Bei Masseunzulänglichkeit gilt die Rangfolge des § 209 InsO: Die Kosten des Insolvenzverfahrens nach § 54 InsO werden vorrangig vor allen anderen Masseverbindlichkeiten berichtigt. Reicht die Masse selbst dafür nicht aus, weist das Insolvenzgericht den Eröffnungsantrag mangels Masse ab.
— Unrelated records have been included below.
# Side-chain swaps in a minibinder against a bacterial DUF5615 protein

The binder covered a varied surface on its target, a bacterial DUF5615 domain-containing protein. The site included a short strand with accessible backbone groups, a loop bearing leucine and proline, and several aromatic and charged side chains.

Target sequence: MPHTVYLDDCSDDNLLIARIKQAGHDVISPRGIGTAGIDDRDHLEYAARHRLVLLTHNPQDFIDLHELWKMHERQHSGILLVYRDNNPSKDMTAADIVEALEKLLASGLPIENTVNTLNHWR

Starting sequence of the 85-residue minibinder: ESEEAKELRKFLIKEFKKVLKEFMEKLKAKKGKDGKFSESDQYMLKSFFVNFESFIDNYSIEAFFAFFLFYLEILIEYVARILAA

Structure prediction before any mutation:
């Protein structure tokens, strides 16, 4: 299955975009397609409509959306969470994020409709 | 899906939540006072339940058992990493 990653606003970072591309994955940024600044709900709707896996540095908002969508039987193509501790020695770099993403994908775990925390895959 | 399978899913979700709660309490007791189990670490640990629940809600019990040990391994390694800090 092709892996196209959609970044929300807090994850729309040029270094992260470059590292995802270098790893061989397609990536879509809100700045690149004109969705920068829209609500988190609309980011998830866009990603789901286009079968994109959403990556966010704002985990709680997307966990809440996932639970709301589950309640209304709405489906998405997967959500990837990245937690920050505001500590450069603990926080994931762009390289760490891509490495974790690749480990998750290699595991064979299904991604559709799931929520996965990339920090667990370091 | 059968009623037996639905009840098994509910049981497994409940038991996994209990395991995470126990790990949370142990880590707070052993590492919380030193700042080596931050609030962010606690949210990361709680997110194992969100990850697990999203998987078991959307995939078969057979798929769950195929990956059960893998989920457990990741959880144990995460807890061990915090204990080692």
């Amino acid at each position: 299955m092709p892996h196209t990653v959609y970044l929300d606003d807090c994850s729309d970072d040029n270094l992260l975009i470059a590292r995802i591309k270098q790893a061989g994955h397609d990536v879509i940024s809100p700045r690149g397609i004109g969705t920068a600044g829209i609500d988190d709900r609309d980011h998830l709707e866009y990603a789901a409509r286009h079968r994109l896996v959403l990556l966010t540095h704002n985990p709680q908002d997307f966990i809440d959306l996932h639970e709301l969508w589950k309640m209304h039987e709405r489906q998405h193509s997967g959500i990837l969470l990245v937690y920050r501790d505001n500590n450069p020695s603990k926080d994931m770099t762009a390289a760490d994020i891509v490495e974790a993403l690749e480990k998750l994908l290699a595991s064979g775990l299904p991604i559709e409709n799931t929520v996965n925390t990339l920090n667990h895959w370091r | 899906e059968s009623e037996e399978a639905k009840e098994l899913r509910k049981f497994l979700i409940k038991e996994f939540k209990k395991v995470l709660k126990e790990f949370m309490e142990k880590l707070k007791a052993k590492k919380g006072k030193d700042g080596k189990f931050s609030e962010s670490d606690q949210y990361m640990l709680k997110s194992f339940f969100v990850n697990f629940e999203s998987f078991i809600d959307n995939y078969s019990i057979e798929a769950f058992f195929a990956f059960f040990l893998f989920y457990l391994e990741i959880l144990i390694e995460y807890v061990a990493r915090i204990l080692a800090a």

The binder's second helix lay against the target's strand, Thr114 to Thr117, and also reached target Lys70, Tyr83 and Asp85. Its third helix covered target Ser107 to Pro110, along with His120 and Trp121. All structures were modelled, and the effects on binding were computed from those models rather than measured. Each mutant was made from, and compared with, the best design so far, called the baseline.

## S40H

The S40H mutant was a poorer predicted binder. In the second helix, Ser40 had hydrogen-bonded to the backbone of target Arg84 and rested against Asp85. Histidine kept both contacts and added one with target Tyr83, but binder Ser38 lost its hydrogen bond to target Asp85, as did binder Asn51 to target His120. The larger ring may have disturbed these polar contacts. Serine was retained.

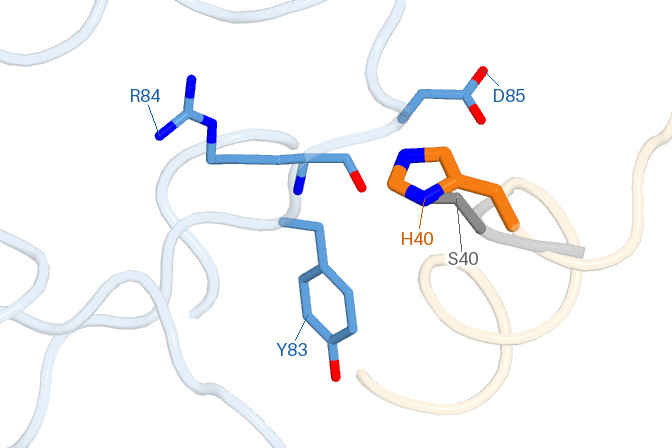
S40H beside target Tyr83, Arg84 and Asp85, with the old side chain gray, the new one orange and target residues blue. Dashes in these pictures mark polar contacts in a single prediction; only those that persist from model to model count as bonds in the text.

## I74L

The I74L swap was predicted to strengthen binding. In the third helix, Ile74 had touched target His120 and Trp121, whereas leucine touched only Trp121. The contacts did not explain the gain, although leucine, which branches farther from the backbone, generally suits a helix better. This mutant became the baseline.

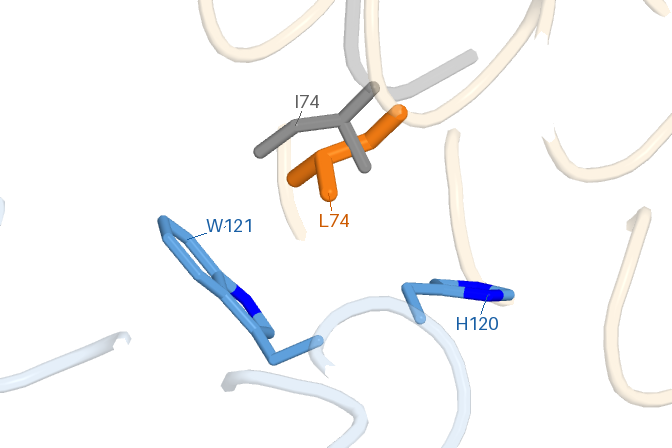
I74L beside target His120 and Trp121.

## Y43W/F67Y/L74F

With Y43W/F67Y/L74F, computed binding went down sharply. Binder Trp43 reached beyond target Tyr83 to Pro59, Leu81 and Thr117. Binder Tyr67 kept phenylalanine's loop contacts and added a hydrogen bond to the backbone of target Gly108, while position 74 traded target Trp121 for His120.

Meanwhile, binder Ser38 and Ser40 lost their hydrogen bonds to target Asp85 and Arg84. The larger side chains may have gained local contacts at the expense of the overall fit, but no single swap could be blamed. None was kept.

Die GmbH wird daraufhin ohne Insolvenzverfahren aus dem Handelsregister gelöscht, was für den Geschäftsführer erhebliche Haftungsrisiken nach sich ziehen kann.
Wer muss den Kostenvorschuss für ein Insolvenzverfahren zahlen?
Das Insolvenzgericht kann vor Eröffnung des Verfahrens einen Kostenvorschuss verlangen, wenn die vorhandene Masse die zu erwartenden Verfahrenskosten voraussichtlich nicht deckt. In der Praxis leistet bei einer GmbH häufig der Geschäftsführer diesen Vorschuss aus eigenen Mitteln, um das Verfahren zu ermöglichen und die Haftungsrisiken einer Abweisung mangels Masse zu vermeiden. Eine gesetzliche Pflicht des Geschäftsführers zur Vorschussleistung besteht nicht. Es handelt sich um eine freiwillige Zahlung, die das Verfahren erst ermöglicht.